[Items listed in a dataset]
========================

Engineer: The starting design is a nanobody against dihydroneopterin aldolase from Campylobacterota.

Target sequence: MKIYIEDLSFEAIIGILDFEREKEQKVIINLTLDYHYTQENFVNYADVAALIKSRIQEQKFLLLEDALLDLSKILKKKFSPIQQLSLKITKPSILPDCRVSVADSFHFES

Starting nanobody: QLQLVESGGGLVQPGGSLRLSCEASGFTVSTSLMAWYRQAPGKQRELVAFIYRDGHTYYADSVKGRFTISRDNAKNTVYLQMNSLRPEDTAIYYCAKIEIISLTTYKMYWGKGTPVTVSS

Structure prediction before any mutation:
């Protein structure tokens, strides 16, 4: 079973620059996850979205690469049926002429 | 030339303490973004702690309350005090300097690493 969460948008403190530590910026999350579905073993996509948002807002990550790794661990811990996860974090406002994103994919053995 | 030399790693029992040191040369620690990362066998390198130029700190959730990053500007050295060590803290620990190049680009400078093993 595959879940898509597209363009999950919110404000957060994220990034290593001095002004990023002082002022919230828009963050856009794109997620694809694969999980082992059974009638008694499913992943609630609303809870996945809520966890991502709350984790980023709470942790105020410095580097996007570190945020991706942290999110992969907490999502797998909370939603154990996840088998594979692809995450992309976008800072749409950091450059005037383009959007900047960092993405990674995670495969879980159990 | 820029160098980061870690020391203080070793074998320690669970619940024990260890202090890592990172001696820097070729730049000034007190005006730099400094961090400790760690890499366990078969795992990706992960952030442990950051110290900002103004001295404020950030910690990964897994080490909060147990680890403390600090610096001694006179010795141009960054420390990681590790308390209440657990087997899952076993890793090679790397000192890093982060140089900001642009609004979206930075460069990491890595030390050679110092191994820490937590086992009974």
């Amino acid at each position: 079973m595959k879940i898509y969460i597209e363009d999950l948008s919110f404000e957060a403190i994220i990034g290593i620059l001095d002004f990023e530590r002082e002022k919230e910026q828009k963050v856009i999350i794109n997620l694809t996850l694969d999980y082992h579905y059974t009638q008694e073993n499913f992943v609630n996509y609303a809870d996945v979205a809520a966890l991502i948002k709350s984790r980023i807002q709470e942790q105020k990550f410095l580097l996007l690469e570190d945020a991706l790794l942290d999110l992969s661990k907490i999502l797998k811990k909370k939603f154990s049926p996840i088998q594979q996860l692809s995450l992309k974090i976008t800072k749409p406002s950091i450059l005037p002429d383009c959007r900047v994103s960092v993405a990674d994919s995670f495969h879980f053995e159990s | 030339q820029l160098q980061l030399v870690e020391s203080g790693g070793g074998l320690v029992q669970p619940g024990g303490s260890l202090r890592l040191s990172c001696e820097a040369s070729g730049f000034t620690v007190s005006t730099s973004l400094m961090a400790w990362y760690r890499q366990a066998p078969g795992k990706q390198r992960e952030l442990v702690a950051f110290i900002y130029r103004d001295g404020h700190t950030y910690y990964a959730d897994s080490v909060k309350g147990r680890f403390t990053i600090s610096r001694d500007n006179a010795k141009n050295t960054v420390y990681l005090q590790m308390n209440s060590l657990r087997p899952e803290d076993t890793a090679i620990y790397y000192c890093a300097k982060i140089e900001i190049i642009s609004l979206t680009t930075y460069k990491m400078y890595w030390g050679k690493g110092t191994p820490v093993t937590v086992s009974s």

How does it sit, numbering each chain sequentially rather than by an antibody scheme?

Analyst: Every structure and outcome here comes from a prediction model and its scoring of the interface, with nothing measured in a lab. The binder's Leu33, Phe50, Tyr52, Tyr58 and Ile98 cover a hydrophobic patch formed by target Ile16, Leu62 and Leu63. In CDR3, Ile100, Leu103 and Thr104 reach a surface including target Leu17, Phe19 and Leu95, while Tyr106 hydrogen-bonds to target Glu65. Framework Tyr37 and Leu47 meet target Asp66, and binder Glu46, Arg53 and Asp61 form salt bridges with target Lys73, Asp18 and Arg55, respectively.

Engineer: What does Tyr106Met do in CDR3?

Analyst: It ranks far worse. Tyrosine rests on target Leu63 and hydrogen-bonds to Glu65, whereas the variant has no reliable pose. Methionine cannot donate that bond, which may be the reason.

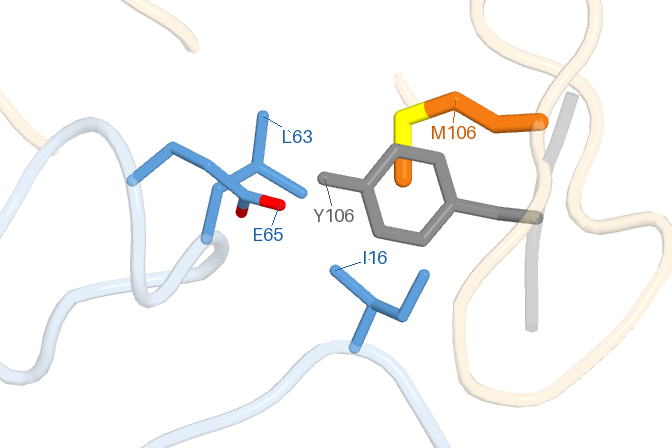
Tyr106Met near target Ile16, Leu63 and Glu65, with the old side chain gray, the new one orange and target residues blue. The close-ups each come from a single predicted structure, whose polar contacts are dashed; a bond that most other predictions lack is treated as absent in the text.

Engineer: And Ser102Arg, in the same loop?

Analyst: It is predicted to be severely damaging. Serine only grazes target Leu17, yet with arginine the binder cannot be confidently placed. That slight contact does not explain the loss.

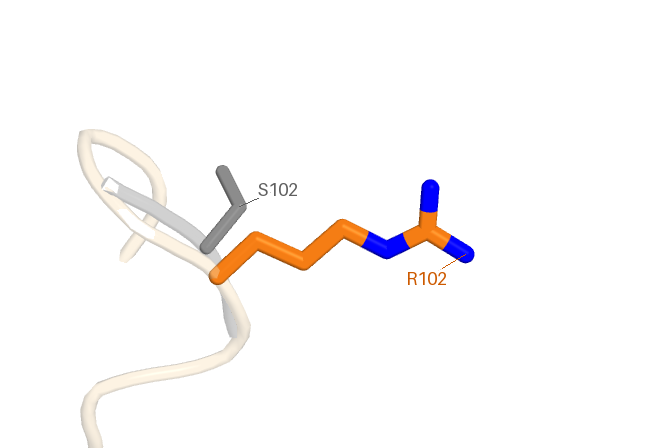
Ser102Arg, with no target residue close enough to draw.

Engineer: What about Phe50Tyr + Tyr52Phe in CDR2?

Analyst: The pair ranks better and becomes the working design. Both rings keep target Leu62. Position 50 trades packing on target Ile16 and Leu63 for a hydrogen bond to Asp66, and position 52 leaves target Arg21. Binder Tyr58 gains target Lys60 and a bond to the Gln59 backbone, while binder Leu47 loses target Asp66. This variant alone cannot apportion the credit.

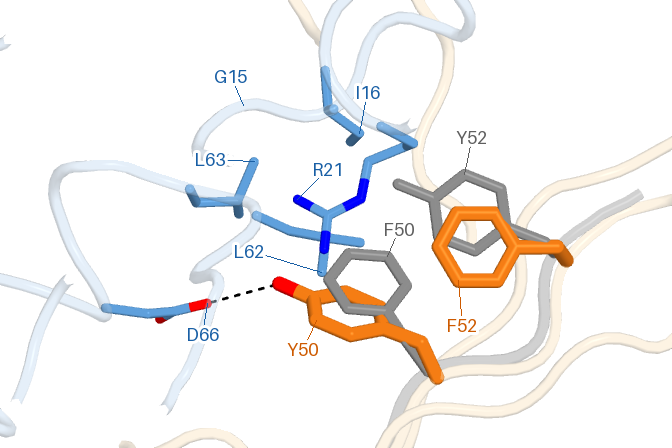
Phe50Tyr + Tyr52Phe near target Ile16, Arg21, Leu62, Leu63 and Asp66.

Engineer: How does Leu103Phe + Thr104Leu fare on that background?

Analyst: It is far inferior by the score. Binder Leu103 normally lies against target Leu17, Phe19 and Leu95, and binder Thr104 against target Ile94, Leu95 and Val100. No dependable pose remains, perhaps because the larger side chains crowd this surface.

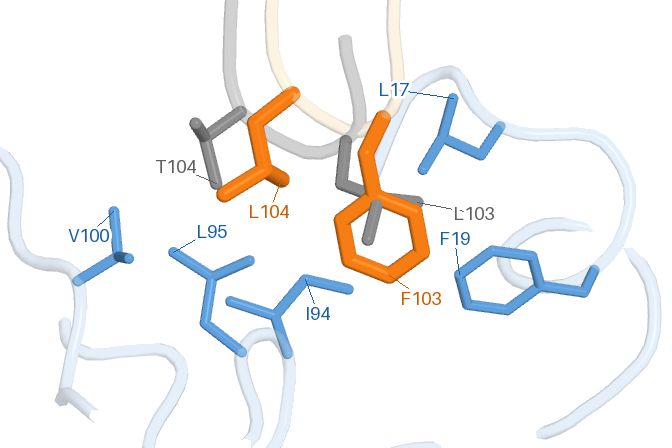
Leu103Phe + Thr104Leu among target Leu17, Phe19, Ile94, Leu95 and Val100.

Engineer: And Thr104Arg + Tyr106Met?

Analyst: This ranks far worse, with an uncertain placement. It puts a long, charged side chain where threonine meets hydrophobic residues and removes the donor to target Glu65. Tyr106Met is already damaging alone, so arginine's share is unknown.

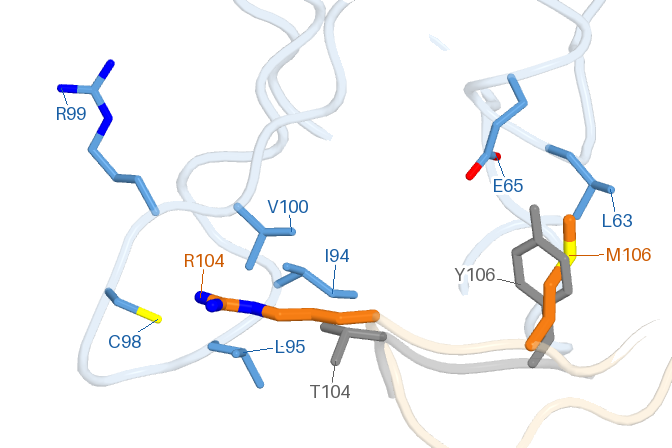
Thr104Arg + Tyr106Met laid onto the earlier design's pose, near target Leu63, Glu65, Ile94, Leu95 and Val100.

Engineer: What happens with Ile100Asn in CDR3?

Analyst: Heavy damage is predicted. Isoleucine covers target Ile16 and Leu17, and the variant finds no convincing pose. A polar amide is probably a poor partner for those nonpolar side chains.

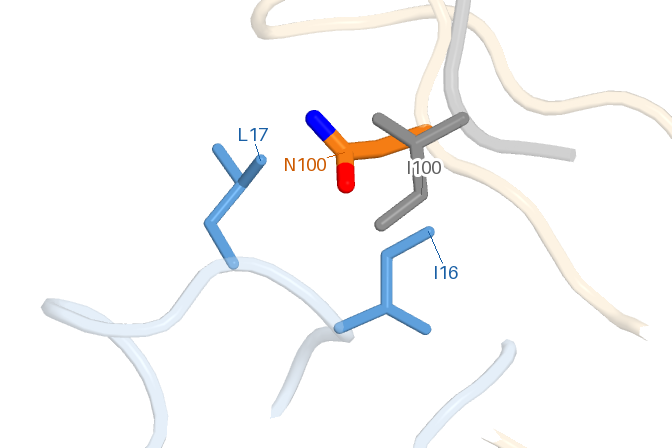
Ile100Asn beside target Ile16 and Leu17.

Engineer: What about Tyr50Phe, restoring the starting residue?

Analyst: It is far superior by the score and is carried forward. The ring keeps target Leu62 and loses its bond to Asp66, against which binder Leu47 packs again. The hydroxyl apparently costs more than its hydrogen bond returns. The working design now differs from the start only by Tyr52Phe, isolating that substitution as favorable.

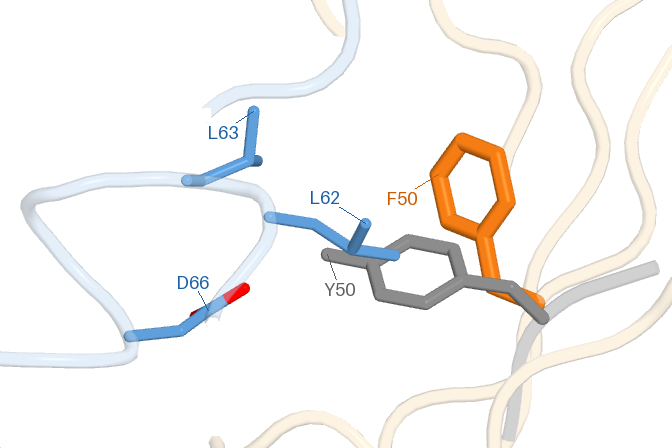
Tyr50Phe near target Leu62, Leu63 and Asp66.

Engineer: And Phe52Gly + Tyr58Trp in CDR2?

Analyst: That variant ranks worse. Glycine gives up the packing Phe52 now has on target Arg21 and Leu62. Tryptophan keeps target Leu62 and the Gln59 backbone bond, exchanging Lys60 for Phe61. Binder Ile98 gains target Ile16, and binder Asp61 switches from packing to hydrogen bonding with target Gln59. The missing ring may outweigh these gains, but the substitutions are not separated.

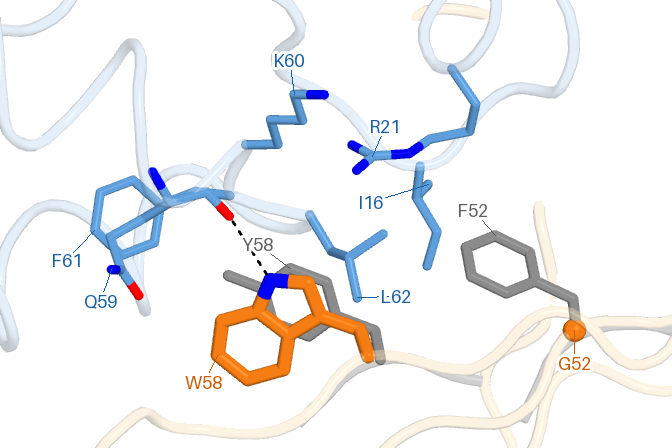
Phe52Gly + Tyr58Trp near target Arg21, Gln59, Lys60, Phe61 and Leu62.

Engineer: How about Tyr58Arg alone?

========================

Directions for this task
Retype every record above exactly as written, but leave out the pictures.

Result for this task
Engineer: The starting design is a nanobody against dihydroneopterin aldolase from Campylobacterota.

Target sequence: MKIYIEDLSFEAIIGILDFEREKEQKVIINLTLDYHYTQENFVNYADVAALIKSRIQEQKFLLLEDALLDLSKILKKKFSPIQQLSLKITKPSILPDCRVSVADSFHFES

Starting nanobody: QLQLVESGGGLVQPGGSLRLSCEASGFTVSTSLMAWYRQAPGKQRELVAFIYRDGHTYYADSVKGRFTISRDNAKNTVYLQMNSLRPEDTAIYYCAKIEIISLTTYKMYWGKGTPVTVSS

Structure prediction before any mutation:
């Protein structure tokens, strides 16, 4: 079973620059996850979205690469049926002429 | 030339303490973004702690309350005090300097690493 969460948008403190530590910026999350579905073993996509948002807002990550790794661990811990996860974090406002994103994919053995 | 030399790693029992040191040369620690990362066998390198130029700190959730990053500007050295060590803290620990190049680009400078093993 595959879940898509597209363009999950919110404000957060994220990034290593001095002004990023002082002022919230828009963050856009794109997620694809694969999980082992059974009638008694499913992943609630609303809870996945809520966890991502709350984790980023709470942790105020410095580097996007570190945020991706942290999110992969907490999502797998909370939603154990996840088998594979692809995450992309976008800072749409950091450059005037383009959007900047960092993405990674995670495969879980159990 | 820029160098980061870690020391203080070793074998320690669970619940024990260890202090890592990172001696820097070729730049000034007190005006730099400094961090400790760690890499366990078969795992990706992960952030442990950051110290900002103004001295404020950030910690990964897994080490909060147990680890403390600090610096001694006179010795141009960054420390990681590790308390209440657990087997899952076993890793090679790397000192890093982060140089900001642009609004979206930075460069990491890595030390050679110092191994820490937590086992009974």
């Amino acid at each position: 079973m595959k879940i898509y969460i597209e363009d999950l948008s919110f404000e957060a403190i994220i990034g290593i620059l001095d002004f990023e530590r002082e002022k919230e910026q828009k963050v856009i999350i794109n997620l694809t996850l694969d999980y082992h579905y059974t009638q008694e073993n499913f992943v609630n996509y609303a809870d996945v979205a809520a966890l991502i948002k709350s984790r980023i807002q709470e942790q105020k990550f410095l580097l996007l690469e570190d945020a991706l790794l942290d999110l992969s661990k907490i999502l797998k811990k909370k939603f154990s049926p996840i088998q594979q996860l692809s995450l992309k974090i976008t800072k749409p406002s950091i450059l005037p002429d383009c959007r900047v994103s960092v993405a990674d994919s995670f495969h879980f053995e159990s | 030339q820029l160098q980061l030399v870690e020391s203080g790693g070793g074998l320690v029992q669970p619940g024990g303490s260890l202090r890592l040191s990172c001696e820097a040369s070729g730049f000034t620690v007190s005006t730099s973004l400094m961090a400790w990362y760690r890499q366990a066998p078969g795992k990706q390198r992960e952030l442990v702690a950051f110290i900002y130029r103004d001295g404020h700190t950030y910690y990964a959730d897994s080490v909060k309350g147990r680890f403390t990053i600090s610096r001694d500007n006179a010795k141009n050295t960054v420390y990681l005090q590790m308390n209440s060590l657990r087997p899952e803290d076993t890793a090679i620990y790397y000192c890093a300097k982060i140089e900001i190049i642009s609004l979206t680009t930075y460069k990491m400078y890595w030390g050679k690493g110092t191994p820490v093993t937590v086992s009974s």

How does it sit, numbering each chain sequentially rather than by an antibody scheme?

Analyst: Every structure and outcome here comes from a prediction model and its scoring of the interface, with nothing measured in a lab. The binder's Leu33, Phe50, Tyr52, Tyr58 and Ile98 cover a hydrophobic patch formed by target Ile16, Leu62 and Leu63. In CDR3, Ile100, Leu103 and Thr104 reach a surface including target Leu17, Phe19 and Leu95, while Tyr106 hydrogen-bonds to target Glu65. Framework Tyr37 and Leu47 meet target Asp66, and binder Glu46, Arg53 and Asp61 form salt bridges with target Lys73, Asp18 and Arg55, respectively.

Engineer: What does Tyr106Met do in CDR3?

Analyst: It ranks far worse. Tyrosine rests on target Leu63 and hydrogen-bonds to Glu65, whereas the variant has no reliable pose. Methionine cannot donate that bond, which may be the reason.

Tyr106Met near target Ile16, Leu63 and Glu65, with the old side chain gray, the new one orange and target residues blue. The close-ups each come from a single predicted structure, whose polar contacts are dashed; a bond that most other predictions lack is treated as absent in the text.

Engineer: And Ser102Arg, in the same loop?

Analyst: It is predicted to be severely damaging. Serine only grazes target Leu17, yet with arginine the binder cannot be confidently placed. That slight contact does not explain the loss.

Ser102Arg, with no target residue close enough to draw.

Engineer: What about Phe50Tyr + Tyr52Phe in CDR2?

Analyst: The pair ranks better and becomes the working design. Both rings keep target Leu62. Position 50 trades packing on target Ile16 and Leu63 for a hydrogen bond to Asp66, and position 52 leaves target Arg21. Binder Tyr58 gains target Lys60 and a bond to the Gln59 backbone, while binder Leu47 loses target Asp66. This variant alone cannot apportion the credit.

Phe50Tyr + Tyr52Phe near target Ile16, Arg21, Leu62, Leu63 and Asp66.

Engineer: How does Leu103Phe + Thr104Leu fare on that background?

Analyst: It is far inferior by the score. Binder Leu103 normally lies against target Leu17, Phe19 and Leu95, and binder Thr104 against target Ile94, Leu95 and Val100. No dependable pose remains, perhaps because the larger side chains crowd this surface.

Leu103Phe + Thr104Leu among target Leu17, Phe19, Ile94, Leu95 and Val100.

Engineer: And Thr104Arg + Tyr106Met?

Analyst: This ranks far worse, with an uncertain placement. It puts a long, charged side chain where threonine meets hydrophobic residues and removes the donor to target Glu65. Tyr106Met is already damaging alone, so arginine's share is unknown.

Thr104Arg + Tyr106Met laid onto the earlier design's pose, near target Leu63, Glu65, Ile94, Leu95 and Val100.

Engineer: What happens with Ile100Asn in CDR3?

Analyst: Heavy damage is predicted. Isoleucine covers target Ile16 and Leu17, and the variant finds no convincing pose. A polar amide is probably a poor partner for those nonpolar side chains.

Ile100Asn beside target Ile16 and Leu17.

Engineer: What about Tyr50Phe, restoring the starting residue?

Analyst: It is far superior by the score and is carried forward. The ring keeps target Leu62 and loses its bond to Asp66, against which binder Leu47 packs again. The hydroxyl apparently costs more than its hydrogen bond returns. The working design now differs from the start only by Tyr52Phe, isolating that substitution as favorable.

Tyr50Phe near target Leu62, Leu63 and Asp66.

Engineer: And Phe52Gly + Tyr58Trp in CDR2?

Analyst: That variant ranks worse. Glycine gives up the packing Phe52 now has on target Arg21 and Leu62. Tryptophan keeps target Leu62 and the Gln59 backbone bond, exchanging Lys60 for Phe61. Binder Ile98 gains target Ile16, and binder Asp61 switches from packing to hydrogen bonding with target Gln59. The missing ring may outweigh these gains, but the substitutions are not separated.

Phe52Gly + Tyr58Trp near target Arg21, Gln59, Lys60, Phe61 and Leu62.

Engineer: How about Tyr58Arg alone?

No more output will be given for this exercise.